EXERCISE: Please copy the lines below exactly, from the first one through the line showing "In silico complex, binder".

AVAILABLE RECORDS:

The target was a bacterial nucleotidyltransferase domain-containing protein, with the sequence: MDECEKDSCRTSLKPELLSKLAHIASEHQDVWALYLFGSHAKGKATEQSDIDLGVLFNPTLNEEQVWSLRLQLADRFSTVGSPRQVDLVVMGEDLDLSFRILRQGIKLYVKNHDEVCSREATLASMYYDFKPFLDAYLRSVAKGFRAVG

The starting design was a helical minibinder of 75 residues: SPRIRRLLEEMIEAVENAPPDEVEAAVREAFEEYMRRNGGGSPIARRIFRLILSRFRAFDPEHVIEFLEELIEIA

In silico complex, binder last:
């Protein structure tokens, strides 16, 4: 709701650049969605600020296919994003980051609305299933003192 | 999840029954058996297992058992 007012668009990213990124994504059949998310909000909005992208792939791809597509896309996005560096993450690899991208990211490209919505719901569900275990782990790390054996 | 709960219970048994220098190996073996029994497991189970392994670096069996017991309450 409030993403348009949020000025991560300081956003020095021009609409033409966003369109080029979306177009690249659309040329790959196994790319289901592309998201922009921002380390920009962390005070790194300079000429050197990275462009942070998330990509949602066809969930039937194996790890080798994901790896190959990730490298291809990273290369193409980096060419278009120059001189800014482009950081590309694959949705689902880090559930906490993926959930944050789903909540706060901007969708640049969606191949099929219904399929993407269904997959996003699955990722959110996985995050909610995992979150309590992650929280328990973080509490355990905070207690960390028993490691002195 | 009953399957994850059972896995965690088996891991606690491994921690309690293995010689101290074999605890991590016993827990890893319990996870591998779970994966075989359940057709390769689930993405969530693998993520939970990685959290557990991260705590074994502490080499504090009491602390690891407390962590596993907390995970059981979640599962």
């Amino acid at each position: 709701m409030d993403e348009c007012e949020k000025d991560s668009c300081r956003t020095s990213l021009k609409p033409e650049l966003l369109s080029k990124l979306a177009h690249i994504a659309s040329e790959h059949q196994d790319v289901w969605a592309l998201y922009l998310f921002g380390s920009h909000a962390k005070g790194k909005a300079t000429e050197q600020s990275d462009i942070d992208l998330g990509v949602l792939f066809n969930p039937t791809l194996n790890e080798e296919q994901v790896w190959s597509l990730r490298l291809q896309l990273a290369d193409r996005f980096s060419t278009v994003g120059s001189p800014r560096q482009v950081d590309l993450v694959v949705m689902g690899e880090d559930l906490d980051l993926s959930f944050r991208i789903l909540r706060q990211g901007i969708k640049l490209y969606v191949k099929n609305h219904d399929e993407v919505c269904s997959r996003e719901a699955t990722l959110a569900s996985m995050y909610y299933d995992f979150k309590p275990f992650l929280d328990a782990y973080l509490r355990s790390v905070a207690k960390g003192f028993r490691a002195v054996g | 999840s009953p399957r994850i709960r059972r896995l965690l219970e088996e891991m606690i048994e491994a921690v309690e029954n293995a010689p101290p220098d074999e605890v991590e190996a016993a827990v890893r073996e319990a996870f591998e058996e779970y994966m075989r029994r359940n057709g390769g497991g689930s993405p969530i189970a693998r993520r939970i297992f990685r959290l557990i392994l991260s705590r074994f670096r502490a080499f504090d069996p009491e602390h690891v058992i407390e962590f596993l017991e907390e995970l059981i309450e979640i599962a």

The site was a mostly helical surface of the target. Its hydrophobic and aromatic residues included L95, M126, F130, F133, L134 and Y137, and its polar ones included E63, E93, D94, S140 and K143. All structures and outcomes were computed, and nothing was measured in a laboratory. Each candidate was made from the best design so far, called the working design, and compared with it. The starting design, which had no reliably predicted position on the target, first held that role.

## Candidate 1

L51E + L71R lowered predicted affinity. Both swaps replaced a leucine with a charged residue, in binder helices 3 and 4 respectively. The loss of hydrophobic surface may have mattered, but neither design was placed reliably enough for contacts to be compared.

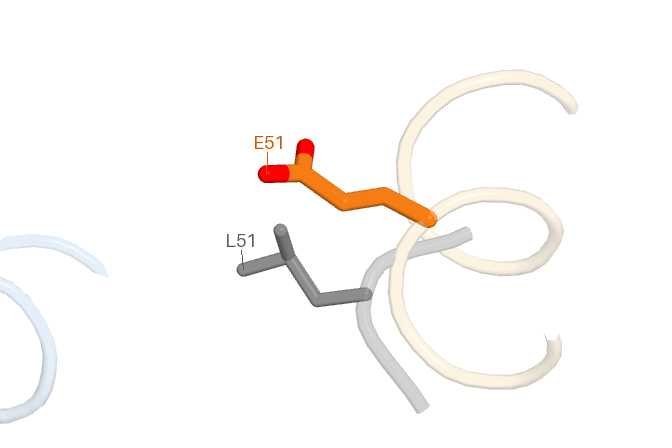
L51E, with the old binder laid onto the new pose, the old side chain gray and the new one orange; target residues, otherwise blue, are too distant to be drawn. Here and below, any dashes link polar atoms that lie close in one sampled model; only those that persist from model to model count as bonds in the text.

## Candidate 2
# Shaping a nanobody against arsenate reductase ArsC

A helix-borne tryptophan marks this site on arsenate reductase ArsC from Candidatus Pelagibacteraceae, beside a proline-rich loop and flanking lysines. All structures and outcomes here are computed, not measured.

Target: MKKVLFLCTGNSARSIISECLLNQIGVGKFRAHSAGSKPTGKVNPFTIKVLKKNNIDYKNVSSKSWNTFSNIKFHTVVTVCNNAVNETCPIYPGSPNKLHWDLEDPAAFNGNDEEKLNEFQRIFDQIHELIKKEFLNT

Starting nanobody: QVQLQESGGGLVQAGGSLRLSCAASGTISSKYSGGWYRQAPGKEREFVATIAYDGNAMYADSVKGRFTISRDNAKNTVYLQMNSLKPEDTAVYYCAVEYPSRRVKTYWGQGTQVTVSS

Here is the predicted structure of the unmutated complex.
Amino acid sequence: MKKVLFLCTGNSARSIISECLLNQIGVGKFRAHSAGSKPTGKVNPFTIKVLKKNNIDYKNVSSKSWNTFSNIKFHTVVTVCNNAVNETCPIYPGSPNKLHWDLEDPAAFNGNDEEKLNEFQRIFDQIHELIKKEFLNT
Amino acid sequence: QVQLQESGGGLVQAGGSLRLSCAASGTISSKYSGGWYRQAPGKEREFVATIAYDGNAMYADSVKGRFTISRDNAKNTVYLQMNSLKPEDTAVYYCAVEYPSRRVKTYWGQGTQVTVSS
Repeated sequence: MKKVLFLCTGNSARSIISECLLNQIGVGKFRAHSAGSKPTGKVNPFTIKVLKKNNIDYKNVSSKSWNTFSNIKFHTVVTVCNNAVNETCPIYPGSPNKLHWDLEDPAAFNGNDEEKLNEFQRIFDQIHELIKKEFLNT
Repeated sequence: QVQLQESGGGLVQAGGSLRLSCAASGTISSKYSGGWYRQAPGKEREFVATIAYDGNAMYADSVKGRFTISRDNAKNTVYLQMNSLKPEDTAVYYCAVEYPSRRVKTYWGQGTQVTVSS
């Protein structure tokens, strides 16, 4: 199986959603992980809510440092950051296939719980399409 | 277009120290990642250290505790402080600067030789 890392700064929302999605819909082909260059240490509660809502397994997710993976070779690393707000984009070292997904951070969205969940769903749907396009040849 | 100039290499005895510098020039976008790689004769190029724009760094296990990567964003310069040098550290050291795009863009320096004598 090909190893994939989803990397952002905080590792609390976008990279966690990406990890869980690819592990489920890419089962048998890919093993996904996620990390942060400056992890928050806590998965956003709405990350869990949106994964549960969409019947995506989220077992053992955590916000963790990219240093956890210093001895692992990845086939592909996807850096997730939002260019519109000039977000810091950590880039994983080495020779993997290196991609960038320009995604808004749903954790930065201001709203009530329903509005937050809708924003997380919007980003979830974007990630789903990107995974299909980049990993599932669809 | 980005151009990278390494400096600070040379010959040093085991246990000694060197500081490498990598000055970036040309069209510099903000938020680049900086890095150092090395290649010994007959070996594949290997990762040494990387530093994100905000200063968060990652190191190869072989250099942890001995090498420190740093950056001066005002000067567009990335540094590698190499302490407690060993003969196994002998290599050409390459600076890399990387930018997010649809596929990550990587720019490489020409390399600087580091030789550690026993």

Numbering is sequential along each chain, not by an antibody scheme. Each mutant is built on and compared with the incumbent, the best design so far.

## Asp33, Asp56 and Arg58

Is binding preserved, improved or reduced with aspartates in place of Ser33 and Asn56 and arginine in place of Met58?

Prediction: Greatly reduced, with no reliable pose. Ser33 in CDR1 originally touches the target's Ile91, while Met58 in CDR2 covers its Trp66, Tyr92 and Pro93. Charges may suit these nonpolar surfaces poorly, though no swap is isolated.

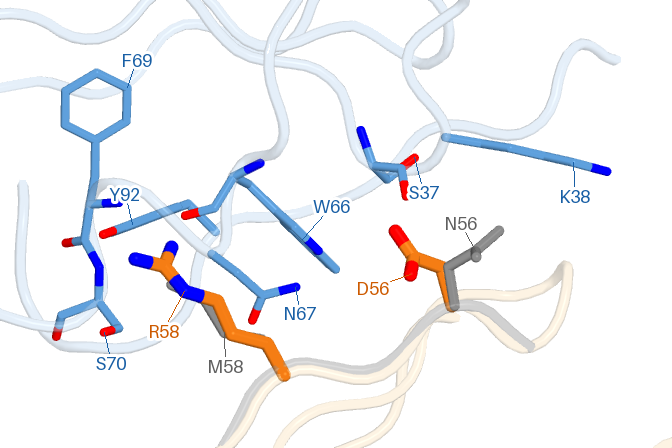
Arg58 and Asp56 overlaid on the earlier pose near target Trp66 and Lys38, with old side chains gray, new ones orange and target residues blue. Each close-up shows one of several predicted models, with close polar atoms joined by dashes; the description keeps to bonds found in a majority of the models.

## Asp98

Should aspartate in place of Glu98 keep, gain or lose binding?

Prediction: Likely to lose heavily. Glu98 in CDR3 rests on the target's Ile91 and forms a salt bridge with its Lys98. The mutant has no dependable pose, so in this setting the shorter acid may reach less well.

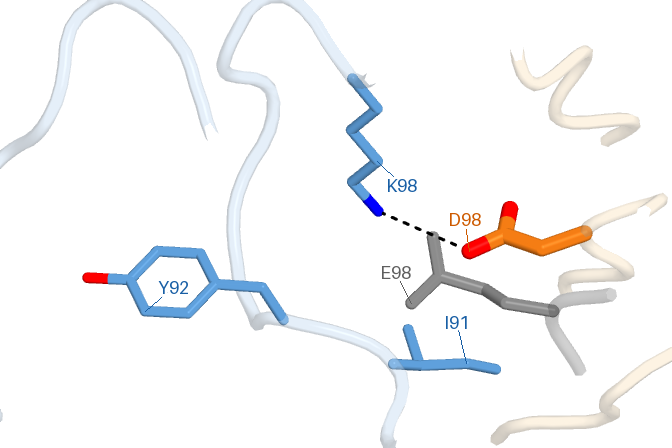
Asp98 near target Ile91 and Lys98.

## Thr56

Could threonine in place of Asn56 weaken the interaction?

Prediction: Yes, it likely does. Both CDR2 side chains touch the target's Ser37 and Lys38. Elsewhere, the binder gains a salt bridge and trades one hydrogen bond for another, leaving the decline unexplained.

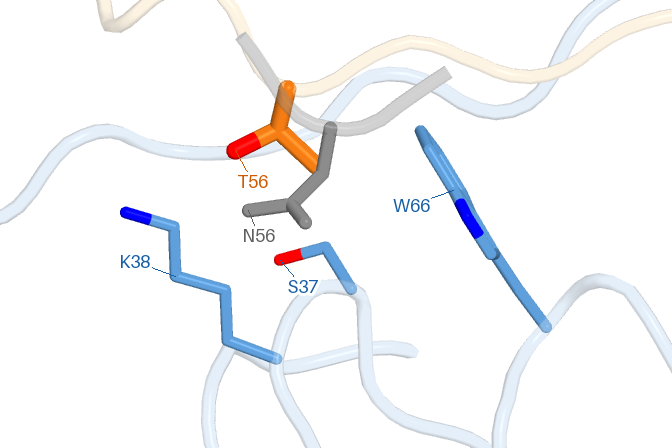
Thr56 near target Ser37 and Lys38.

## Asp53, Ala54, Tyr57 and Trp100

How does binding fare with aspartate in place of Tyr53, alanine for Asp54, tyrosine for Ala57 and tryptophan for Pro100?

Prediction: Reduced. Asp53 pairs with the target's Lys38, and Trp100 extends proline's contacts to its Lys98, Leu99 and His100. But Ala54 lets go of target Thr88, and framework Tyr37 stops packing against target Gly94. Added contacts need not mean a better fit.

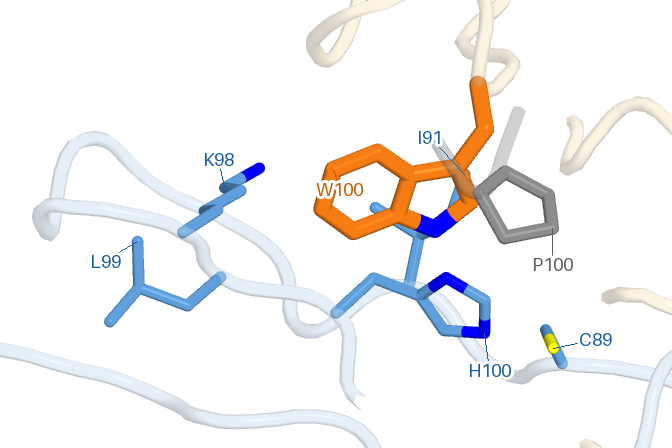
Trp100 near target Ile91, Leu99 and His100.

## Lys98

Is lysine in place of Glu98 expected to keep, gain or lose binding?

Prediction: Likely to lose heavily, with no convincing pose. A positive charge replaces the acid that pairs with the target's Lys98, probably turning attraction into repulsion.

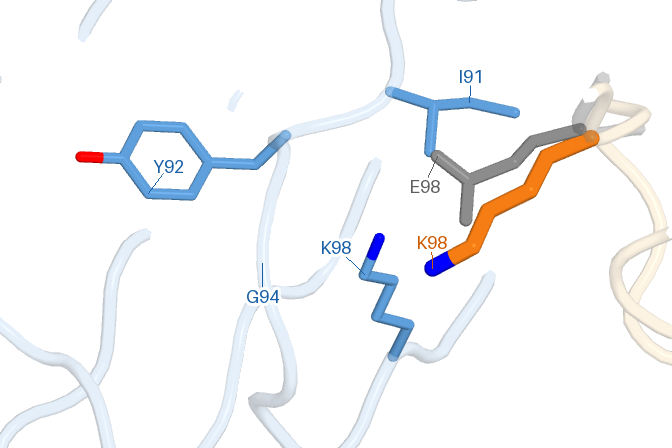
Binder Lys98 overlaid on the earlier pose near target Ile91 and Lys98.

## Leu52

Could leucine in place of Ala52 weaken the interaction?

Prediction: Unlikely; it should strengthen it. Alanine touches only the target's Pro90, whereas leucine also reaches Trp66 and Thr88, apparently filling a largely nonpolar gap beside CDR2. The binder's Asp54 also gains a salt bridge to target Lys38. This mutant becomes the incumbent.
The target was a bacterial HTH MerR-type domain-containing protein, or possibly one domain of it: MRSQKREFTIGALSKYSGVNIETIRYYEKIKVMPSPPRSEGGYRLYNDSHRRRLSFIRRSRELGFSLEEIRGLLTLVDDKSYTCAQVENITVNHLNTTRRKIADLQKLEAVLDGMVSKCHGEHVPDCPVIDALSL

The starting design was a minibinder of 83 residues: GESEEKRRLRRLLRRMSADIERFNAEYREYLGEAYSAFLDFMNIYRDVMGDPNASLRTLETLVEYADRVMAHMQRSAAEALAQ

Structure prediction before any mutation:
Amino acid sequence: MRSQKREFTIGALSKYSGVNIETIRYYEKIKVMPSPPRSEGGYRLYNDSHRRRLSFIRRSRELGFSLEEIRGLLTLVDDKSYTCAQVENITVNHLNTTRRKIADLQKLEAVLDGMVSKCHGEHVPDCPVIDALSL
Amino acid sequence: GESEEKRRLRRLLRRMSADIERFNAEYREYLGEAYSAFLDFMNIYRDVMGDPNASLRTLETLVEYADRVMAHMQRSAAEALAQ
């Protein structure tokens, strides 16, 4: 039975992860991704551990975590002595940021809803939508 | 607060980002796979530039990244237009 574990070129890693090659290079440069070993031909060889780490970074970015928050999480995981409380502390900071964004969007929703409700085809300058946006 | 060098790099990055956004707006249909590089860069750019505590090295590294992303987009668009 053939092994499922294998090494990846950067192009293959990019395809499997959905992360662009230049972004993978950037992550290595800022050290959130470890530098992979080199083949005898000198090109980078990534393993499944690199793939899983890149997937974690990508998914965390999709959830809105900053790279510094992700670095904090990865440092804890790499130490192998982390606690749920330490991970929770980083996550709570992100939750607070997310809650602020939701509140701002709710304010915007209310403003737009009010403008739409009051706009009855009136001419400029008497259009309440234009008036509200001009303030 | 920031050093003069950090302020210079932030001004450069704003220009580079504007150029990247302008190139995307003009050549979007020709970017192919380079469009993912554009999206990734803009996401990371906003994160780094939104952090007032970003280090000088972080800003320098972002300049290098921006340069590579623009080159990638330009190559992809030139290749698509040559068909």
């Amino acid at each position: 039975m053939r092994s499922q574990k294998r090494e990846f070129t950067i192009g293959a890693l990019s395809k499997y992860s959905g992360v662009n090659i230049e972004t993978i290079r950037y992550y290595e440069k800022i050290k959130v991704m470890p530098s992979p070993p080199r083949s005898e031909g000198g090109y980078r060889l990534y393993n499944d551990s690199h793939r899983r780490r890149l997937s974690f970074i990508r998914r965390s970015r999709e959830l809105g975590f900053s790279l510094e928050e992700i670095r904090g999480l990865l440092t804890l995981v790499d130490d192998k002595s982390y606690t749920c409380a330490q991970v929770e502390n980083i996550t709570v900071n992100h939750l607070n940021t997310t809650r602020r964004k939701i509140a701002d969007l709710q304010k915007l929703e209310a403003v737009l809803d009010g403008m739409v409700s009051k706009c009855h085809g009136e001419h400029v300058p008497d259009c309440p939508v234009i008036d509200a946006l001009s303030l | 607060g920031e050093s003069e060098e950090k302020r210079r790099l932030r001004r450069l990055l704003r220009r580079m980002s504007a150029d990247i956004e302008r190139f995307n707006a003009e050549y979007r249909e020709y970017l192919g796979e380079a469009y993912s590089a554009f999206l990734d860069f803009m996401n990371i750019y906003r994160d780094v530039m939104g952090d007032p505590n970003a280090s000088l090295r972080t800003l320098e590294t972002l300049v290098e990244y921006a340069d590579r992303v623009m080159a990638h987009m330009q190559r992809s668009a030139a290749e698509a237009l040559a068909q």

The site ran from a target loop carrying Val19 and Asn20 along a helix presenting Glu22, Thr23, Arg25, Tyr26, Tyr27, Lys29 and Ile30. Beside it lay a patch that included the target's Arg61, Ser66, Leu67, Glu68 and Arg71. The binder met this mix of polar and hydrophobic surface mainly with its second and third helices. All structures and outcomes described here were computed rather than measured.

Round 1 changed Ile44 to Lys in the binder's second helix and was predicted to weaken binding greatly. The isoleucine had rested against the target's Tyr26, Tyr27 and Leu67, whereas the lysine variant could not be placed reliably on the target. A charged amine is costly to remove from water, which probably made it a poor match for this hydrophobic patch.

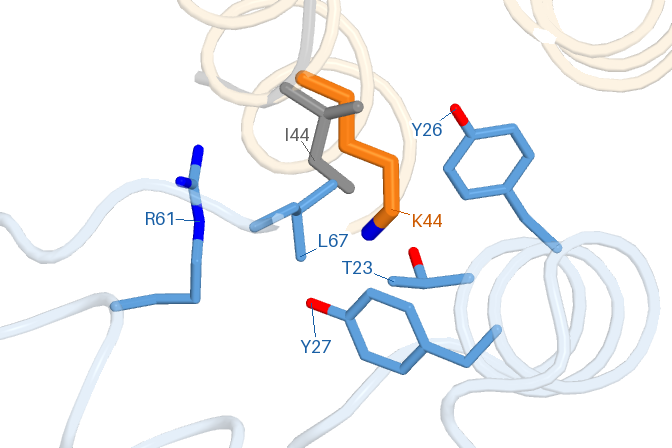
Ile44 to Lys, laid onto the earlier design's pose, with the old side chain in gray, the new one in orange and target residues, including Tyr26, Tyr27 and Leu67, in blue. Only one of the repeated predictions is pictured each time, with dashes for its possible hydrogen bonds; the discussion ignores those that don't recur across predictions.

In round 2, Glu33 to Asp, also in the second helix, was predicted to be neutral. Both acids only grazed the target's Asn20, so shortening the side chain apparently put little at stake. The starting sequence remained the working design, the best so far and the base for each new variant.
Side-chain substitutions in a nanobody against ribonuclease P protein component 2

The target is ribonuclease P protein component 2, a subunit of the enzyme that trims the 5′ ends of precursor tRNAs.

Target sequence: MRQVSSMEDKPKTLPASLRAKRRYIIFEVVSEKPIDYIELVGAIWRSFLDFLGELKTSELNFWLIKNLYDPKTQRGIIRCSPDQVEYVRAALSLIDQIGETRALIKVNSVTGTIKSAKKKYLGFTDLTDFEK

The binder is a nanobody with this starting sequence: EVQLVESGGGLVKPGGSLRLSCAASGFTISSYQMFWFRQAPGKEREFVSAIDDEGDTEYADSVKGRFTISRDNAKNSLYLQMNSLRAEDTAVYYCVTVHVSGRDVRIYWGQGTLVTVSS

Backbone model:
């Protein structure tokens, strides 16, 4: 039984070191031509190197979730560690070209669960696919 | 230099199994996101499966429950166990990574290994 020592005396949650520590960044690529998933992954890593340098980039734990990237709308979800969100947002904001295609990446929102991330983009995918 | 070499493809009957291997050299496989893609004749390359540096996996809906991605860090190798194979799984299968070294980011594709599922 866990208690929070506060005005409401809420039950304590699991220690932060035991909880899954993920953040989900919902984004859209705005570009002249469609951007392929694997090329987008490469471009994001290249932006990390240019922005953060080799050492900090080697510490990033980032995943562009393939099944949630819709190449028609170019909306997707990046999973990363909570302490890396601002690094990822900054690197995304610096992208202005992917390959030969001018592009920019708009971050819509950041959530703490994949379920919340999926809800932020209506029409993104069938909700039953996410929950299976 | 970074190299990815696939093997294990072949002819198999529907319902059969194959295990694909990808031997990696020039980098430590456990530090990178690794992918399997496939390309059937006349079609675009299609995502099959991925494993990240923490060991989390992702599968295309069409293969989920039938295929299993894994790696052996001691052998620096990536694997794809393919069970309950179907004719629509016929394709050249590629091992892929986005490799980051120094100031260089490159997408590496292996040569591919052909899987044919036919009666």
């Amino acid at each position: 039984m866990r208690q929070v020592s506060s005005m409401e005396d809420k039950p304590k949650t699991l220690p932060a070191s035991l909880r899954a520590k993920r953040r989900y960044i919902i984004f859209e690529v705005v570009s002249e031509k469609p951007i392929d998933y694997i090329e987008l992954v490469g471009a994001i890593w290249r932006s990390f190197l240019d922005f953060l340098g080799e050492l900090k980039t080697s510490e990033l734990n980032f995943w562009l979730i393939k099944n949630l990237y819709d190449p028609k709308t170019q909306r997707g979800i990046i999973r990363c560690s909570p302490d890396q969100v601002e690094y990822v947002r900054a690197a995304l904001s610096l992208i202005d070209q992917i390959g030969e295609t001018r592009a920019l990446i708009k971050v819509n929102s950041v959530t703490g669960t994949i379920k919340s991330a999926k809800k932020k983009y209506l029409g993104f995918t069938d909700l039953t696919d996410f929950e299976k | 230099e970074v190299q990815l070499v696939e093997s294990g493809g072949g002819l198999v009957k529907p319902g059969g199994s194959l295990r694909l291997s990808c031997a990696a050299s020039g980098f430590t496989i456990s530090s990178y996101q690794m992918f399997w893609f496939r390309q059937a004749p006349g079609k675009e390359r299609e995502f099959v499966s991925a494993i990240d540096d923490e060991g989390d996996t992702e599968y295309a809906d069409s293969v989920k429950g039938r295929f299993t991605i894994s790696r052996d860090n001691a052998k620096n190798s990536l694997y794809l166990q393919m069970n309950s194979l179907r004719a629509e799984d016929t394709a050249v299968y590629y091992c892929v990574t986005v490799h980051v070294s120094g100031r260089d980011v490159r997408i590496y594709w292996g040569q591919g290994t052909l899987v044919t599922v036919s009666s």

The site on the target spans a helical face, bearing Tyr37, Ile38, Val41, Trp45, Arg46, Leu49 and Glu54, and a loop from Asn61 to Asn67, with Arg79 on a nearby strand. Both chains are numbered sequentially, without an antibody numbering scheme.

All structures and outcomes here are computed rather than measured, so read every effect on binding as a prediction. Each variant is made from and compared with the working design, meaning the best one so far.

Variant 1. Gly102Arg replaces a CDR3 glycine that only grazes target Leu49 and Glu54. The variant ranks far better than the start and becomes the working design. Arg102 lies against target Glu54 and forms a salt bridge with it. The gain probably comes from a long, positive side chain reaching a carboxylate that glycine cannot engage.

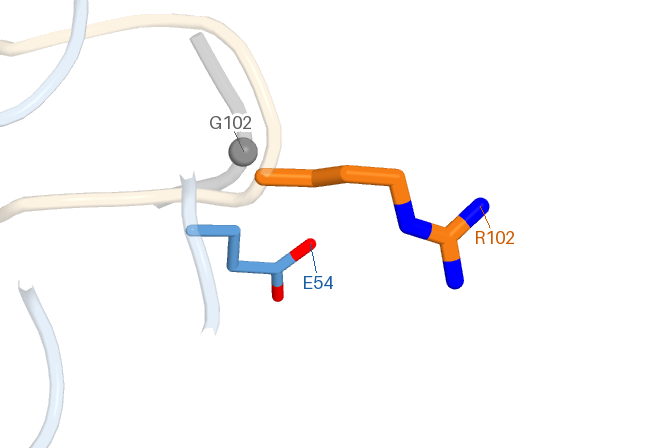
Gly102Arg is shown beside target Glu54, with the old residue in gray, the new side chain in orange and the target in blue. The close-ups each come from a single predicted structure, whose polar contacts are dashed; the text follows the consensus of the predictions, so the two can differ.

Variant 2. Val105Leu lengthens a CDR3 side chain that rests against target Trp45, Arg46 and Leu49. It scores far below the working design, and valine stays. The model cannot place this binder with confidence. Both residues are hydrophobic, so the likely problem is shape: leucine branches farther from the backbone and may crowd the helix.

ANSWER TO THIS TASK:
The target was a bacterial nucleotidyltransferase domain-containing protein, with the sequence: MDECEKDSCRTSLKPELLSKLAHIASEHQDVWALYLFGSHAKGKATEQSDIDLGVLFNPTLNEEQVWSLRLQLADRFSTVGSPRQVDLVVMGEDLDLSFRILRQGIKLYVKNHDEVCSREATLASMYYDFKPFLDAYLRSVAKGFRAVG

The starting design was a helical minibinder of 75 residues: SPRIRRLLEEMIEAVENAPPDEVEAAVREAFEEYMRRNGGGSPIARRIFRLILSRFRAFDPEHVIEFLEELIEIA

In silico complex, binder last:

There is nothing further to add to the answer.